Repeat the lines of the material below exactly, beginning at the one with "## Variant 10" and stopping after the last.

──────────

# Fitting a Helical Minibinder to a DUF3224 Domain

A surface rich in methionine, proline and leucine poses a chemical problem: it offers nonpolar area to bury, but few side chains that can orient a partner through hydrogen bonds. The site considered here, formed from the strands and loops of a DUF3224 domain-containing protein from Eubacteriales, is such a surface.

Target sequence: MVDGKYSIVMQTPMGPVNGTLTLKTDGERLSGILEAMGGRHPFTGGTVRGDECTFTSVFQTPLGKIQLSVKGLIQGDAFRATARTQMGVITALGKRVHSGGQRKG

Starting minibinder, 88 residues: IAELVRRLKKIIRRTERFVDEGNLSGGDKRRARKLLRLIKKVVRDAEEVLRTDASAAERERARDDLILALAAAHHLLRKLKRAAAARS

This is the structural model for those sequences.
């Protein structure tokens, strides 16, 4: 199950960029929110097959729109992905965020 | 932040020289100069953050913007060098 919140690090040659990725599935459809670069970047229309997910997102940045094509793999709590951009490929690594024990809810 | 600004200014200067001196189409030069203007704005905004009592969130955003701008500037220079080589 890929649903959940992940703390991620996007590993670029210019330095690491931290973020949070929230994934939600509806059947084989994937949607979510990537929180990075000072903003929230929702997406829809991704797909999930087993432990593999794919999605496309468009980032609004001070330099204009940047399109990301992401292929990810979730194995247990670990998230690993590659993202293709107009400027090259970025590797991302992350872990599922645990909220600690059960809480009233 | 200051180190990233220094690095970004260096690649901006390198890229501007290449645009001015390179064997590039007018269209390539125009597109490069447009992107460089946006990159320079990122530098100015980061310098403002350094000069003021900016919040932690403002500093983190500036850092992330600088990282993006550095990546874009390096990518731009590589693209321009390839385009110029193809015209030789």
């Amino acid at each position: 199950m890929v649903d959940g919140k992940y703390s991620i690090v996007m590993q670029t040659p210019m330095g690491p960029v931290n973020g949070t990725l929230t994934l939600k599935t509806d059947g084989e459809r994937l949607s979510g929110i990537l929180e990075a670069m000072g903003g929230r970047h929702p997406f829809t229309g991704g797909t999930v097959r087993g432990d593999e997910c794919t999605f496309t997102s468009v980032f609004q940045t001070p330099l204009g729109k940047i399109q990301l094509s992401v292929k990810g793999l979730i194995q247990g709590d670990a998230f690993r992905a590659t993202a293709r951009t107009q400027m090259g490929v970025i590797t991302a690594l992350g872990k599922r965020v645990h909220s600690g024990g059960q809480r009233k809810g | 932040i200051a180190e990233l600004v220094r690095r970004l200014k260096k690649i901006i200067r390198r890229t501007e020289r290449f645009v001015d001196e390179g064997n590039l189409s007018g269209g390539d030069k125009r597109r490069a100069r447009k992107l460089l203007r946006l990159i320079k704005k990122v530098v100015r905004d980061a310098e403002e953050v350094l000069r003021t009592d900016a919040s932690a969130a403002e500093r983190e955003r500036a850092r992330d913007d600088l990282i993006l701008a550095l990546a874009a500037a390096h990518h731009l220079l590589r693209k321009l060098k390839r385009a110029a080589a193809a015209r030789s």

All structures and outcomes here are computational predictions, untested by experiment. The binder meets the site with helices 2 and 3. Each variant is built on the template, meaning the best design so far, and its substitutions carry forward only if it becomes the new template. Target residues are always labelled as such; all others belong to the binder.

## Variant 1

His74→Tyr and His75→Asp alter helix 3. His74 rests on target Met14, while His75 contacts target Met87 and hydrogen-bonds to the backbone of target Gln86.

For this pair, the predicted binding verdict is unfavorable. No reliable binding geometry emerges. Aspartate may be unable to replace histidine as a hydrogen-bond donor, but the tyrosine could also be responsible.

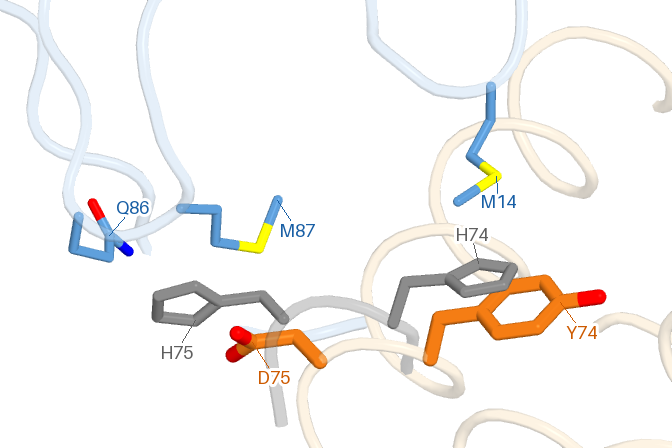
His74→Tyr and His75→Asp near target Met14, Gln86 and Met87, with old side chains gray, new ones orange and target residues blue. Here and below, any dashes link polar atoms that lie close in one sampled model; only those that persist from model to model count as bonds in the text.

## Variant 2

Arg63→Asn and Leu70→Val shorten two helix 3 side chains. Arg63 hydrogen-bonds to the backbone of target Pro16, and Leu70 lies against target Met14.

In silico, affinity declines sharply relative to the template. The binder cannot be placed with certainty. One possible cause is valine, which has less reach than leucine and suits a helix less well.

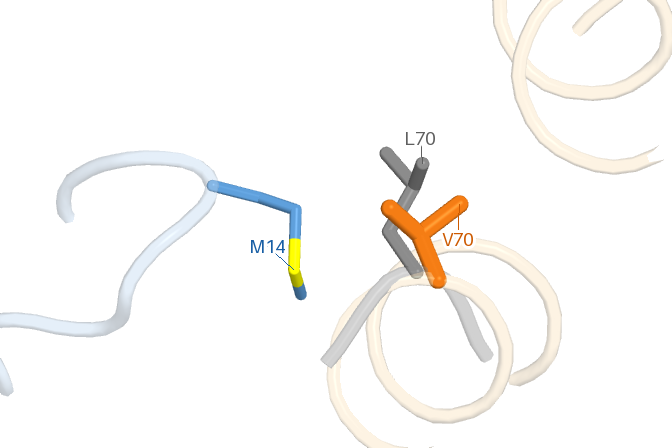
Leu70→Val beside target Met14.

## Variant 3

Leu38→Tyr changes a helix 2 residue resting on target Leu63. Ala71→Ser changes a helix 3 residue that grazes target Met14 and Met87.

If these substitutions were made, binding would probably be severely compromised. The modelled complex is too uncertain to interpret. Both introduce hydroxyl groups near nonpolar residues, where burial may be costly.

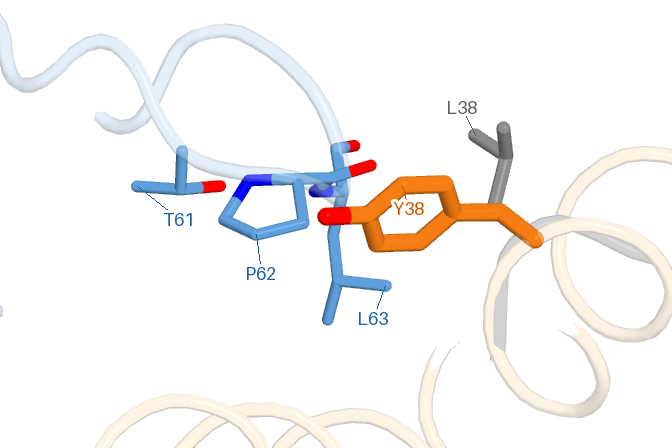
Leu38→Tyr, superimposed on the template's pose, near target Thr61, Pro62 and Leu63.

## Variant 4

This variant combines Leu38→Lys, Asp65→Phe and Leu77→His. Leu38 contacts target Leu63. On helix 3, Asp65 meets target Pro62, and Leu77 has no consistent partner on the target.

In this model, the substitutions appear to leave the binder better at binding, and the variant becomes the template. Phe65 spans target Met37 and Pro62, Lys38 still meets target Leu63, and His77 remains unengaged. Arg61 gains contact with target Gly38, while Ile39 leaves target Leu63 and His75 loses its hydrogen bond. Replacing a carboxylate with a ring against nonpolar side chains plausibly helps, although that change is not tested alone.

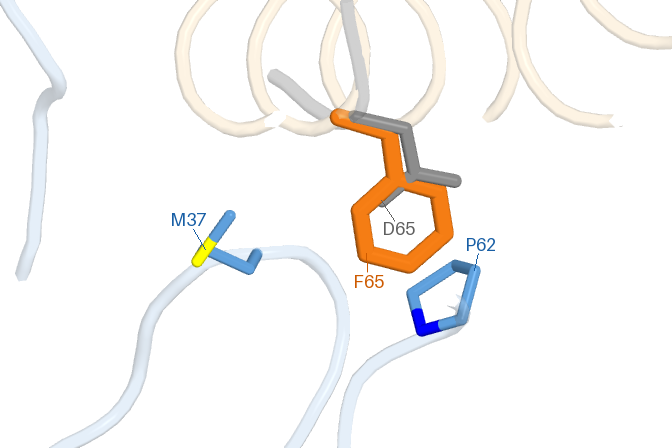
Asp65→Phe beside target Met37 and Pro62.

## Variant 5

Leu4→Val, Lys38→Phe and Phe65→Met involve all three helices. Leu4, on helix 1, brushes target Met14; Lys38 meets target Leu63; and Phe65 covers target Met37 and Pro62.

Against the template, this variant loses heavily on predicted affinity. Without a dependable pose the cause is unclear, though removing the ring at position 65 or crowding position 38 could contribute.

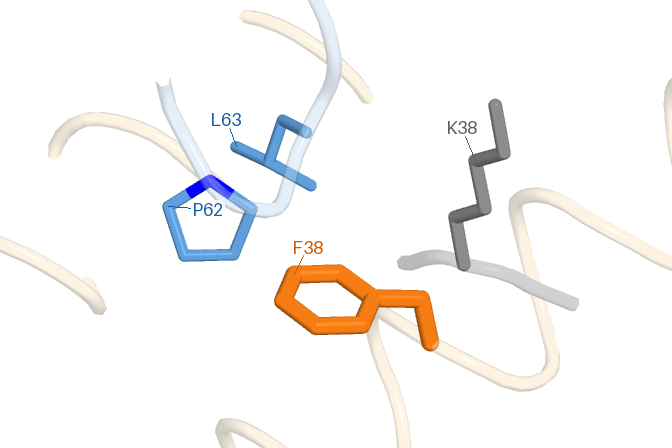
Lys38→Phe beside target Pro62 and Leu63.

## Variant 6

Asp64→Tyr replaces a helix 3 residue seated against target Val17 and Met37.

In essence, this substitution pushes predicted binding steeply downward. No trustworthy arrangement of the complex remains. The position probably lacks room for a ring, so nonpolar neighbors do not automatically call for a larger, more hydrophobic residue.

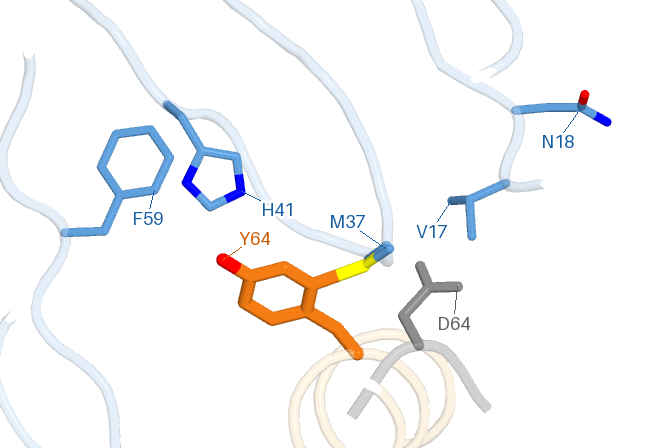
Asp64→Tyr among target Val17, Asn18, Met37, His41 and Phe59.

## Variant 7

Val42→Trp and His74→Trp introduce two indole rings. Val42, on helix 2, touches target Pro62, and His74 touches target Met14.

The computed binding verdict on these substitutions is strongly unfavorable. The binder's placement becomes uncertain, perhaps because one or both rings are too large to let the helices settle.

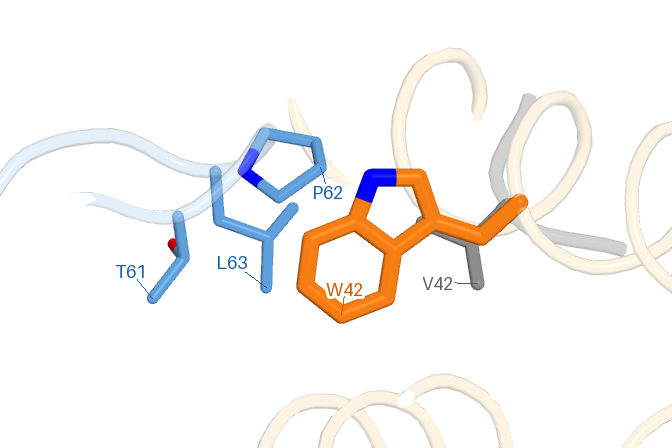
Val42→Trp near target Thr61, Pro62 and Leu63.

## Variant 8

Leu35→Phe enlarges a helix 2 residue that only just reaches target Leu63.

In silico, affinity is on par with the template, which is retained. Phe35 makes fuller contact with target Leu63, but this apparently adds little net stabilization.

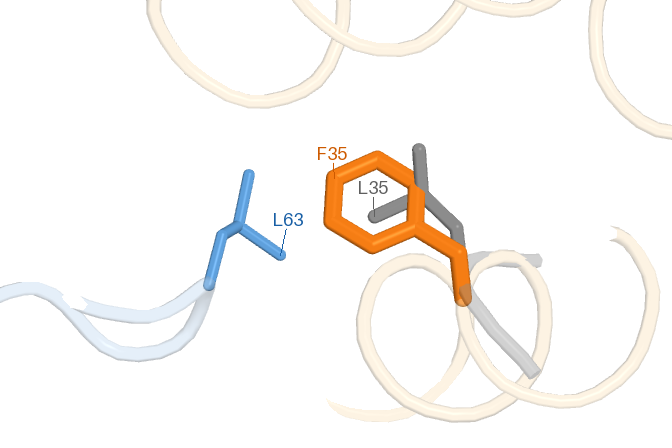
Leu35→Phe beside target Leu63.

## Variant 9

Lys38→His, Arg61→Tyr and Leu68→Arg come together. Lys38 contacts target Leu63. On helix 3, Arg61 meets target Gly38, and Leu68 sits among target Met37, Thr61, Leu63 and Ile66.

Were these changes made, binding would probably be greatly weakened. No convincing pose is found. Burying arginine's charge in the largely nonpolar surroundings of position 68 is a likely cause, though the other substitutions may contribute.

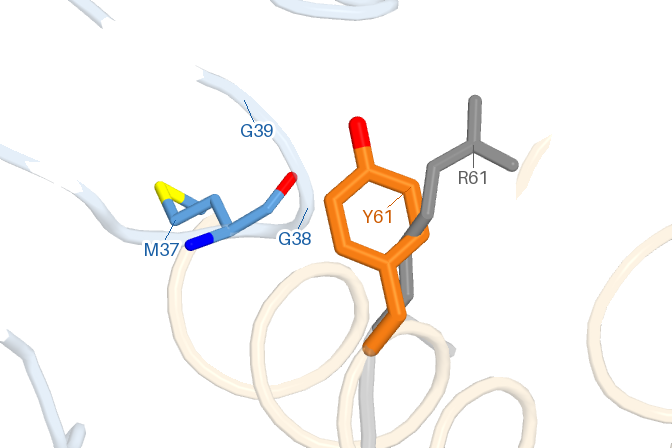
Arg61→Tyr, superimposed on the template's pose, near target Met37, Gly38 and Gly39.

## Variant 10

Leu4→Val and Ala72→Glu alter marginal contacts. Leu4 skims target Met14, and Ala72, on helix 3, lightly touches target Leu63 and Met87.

──────────

:: ANSWER FOR THE TASK ::
## Variant 10

Leu4→Val and Ala72→Glu alter marginal contacts. Leu4 skims target Met14, and Ala72, on helix 3, lightly touches target Leu63 and Met87.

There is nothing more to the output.